I have been freaking out all this week about the possibility that we may either never have children, or might only be able to with a lot of medical help. G has said that he doesn't want us to go through IVF. On one hand I'm glad he doesn't think it's fair or pleasant that I go through the process required, but on the other hand I wish he'd be a bit more flexible--if that's what we have to do, if that's our only chance, shouldn't we be open to it?

I'm terrified that if it does really take years for us to conceive he might close down completely to having a baby under the pretence of being "too old". I have a little bit of time left to do this, in fact I think I'm just slightly past the prime age overall to have a baby (taking into consideration education, personal achievements, travel, financial and relationship status-wise, and amassed life-experience), but G is constantly concerned with fighting against the passing of time these days. Time passes a lot faster for him, he says. I get that, but I don't think it's an excuse to limit your pursuit of a fully-lived life.

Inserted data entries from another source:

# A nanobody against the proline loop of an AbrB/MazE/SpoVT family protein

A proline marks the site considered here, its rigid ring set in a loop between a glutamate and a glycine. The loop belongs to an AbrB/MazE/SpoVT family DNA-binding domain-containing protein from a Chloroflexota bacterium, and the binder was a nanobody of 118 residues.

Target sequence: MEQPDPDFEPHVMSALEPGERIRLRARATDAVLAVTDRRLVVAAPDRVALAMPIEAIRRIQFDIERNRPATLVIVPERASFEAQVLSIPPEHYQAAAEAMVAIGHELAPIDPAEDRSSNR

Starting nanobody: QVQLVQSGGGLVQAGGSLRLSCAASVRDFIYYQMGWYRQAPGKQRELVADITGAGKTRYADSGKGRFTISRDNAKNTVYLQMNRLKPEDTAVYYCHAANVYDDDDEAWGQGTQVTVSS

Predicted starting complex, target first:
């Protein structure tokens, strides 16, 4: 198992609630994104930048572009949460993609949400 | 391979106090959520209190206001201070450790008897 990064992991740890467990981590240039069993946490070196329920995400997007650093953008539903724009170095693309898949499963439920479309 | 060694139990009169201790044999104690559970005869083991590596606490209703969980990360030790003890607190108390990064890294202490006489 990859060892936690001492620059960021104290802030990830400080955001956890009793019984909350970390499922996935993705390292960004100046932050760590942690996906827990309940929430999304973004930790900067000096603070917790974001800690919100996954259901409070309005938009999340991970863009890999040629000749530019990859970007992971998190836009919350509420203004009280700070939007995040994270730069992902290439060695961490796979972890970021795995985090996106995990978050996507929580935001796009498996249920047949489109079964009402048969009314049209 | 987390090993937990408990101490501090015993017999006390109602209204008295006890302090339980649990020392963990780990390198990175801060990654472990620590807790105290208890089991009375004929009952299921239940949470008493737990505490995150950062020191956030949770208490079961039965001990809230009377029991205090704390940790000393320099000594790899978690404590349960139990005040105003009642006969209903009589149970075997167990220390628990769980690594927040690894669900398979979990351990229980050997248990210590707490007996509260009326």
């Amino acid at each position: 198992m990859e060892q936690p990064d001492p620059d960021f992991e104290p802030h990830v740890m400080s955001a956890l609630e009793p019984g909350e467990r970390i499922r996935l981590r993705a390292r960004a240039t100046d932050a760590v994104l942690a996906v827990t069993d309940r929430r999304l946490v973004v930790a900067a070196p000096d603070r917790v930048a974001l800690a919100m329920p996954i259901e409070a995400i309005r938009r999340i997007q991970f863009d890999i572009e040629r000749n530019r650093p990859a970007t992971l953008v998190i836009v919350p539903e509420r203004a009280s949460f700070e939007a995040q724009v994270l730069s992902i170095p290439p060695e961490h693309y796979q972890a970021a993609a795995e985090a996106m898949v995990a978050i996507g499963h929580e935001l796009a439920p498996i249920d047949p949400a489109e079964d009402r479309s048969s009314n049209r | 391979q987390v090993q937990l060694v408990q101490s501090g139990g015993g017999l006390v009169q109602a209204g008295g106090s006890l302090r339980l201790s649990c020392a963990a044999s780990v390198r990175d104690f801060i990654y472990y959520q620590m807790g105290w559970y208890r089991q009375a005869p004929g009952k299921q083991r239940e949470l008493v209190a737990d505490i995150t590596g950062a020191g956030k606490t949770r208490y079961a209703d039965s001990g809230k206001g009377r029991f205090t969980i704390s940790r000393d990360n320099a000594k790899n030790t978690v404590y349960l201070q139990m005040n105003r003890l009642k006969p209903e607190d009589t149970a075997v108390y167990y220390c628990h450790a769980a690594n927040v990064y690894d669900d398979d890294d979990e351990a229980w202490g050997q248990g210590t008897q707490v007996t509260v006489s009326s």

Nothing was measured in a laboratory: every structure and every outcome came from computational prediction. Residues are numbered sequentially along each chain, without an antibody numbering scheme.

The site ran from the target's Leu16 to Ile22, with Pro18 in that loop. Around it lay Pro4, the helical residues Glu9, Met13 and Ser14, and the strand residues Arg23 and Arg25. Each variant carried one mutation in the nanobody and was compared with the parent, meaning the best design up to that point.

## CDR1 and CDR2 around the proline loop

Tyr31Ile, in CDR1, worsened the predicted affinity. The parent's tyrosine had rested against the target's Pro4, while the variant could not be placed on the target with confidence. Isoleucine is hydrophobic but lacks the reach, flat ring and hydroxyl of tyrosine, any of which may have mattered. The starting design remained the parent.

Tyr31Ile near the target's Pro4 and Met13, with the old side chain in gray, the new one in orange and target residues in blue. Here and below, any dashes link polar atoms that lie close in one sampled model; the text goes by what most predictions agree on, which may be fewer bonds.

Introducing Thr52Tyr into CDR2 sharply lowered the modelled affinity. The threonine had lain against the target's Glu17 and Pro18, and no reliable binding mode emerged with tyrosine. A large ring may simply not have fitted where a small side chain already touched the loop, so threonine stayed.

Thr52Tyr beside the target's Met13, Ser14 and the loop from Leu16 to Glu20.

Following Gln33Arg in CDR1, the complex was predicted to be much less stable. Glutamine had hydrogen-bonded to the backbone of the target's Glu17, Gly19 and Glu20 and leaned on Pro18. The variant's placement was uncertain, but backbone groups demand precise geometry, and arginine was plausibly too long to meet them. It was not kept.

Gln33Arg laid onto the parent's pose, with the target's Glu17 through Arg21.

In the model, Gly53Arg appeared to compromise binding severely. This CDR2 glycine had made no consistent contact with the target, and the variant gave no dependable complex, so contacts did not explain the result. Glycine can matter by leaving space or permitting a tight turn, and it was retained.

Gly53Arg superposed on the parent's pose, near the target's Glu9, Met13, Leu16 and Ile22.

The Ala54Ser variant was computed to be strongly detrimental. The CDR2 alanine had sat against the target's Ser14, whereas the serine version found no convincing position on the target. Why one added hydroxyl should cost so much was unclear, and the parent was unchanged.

On a much sunnier note, derby practise last night was great! Once again, roller derby has proved itself to be the best therapy I can get. Another freshy achievement: the start of baby-sized cross-overs and T-stops! Next time I have Kitty Glitter count how many laps around the track I can do in 5 minutes, it's going to be quite a bit closer to the 27 goal-point than ever before. By doing cross-overs rather than coasting sticky-wheels style I can maintain, and even pick up more speed, and that's huge. It means I can keep up better with the pack when we're going at a faster-than-moderate pace, and it gives me the potential to dart around blockers and stuff if I do jam occasionally. The T-stops are going to take me a little bit longer than cross-overs still because leaning on my edge wheels feels so unnatural and I'm totally in that phase of over-thinking it every time. I'm pushing myself, and it feels good--even my knees were sweaty by the time I was done the two hours and pealing my gear off.

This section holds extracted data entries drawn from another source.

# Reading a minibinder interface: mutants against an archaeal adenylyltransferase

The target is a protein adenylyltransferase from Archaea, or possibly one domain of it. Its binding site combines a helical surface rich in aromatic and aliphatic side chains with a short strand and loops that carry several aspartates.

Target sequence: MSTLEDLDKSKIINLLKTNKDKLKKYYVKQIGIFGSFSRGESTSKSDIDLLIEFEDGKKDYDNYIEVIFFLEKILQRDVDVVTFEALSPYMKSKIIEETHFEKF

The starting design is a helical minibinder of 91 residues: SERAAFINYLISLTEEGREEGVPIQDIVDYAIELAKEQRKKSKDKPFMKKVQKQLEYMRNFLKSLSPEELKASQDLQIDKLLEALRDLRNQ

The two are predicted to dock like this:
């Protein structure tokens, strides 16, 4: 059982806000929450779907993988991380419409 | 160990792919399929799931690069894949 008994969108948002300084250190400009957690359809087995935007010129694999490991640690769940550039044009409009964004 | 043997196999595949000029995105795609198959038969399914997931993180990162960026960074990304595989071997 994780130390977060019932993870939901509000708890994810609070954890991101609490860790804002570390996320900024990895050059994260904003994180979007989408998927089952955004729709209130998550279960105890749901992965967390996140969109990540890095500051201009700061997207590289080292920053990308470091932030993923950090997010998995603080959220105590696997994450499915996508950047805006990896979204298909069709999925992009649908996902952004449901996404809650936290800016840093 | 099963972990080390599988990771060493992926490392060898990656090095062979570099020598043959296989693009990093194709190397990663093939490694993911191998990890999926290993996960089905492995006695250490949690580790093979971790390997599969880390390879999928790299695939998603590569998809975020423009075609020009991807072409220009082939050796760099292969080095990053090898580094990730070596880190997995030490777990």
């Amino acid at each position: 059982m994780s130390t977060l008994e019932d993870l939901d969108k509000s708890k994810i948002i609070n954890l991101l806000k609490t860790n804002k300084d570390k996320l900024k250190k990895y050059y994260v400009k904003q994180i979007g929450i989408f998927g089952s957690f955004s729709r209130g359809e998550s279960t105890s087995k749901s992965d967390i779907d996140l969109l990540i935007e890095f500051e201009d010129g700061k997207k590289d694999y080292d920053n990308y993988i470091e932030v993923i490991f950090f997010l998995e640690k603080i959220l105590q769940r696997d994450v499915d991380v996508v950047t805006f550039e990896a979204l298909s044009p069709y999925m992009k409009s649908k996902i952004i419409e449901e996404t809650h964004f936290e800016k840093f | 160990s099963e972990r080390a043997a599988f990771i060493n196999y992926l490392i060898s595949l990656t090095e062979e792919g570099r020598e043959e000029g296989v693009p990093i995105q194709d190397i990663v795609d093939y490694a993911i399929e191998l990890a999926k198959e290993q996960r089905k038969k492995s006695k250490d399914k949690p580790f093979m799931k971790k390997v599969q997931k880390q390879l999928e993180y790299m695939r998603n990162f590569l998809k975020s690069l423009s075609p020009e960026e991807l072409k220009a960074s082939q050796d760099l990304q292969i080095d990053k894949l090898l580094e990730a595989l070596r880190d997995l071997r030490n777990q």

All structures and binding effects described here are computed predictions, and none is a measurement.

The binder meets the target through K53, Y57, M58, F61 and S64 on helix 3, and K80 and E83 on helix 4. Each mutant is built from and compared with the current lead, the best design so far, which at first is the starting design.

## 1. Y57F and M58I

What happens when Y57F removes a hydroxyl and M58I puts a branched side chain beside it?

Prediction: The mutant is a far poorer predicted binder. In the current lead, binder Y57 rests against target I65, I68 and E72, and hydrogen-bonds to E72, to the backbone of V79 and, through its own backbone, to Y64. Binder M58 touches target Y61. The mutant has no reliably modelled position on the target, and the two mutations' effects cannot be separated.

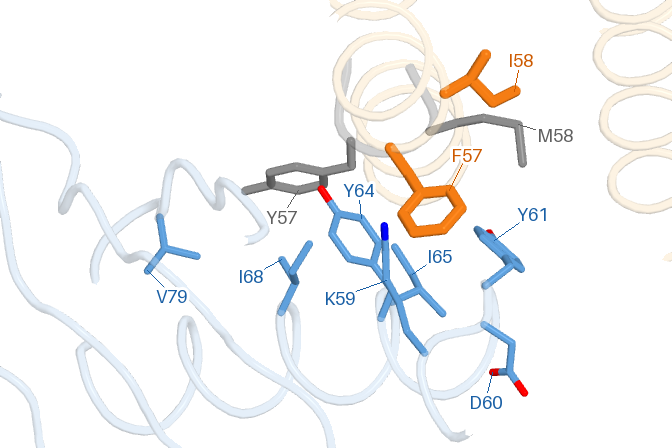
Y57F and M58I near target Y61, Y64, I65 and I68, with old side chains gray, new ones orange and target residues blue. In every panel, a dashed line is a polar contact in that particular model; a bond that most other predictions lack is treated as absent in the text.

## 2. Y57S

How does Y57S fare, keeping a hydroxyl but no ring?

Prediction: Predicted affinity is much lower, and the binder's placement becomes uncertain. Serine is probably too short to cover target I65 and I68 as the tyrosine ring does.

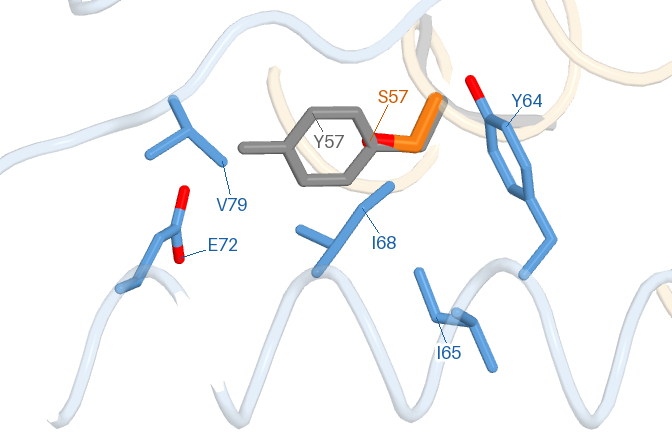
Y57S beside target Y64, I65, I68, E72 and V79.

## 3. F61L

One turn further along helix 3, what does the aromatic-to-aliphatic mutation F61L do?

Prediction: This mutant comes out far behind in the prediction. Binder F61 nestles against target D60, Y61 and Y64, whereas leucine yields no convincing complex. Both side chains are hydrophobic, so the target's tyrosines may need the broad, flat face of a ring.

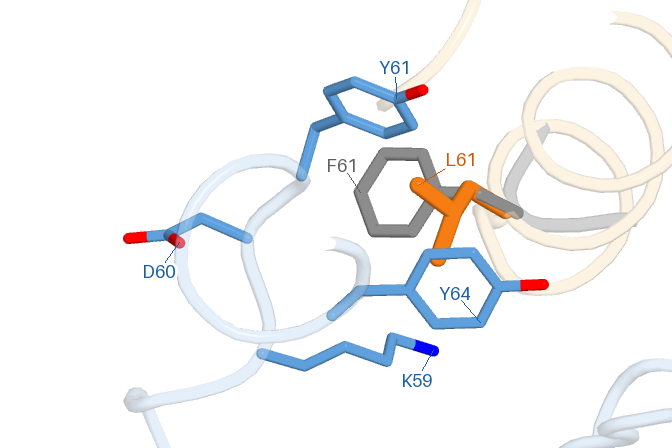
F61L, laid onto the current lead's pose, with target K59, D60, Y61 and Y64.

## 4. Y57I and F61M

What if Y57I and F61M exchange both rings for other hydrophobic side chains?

Also, it looks like on March 7th we'll be doing another team photo shoot (I missed last Saturday's because of work and the film festival). This morning I dug through my dresser drawers and basically figured out two outfits for the shoot; one is a short black dress I bought in NYC when I was 20, and the other is a white and black striped dress that would totally work perfectly if I do get into reffing matches as part of the Nerd Herd. While I was sort of playing dress-up I was rocking out to the Pixies, and I totally felt like deep-down I've still "got it". I'm out of shape still, and that sucks, but in fishnets, a short dress, and my faux-leather jacket I've got legs for days--and that's always been my "problem area": thunder thighs! I actually felt hot for the first time in ages, and with my ruffled-up rocked-out long bob and bangs I looked sort of like I was in my early-to-mid 20s again. If I wear the gold tie with "fuck work" printed all over the bottom, it'll match perfectly with the mustard coloured cover font of a book of local ghost stories if I want to pull in a prop.

If my ex's could see me in my derby-best they'll all be kicking themselves....sigh. At least I think G still feels like a lucky guy, right? TTC is so not sexy and fun at this point.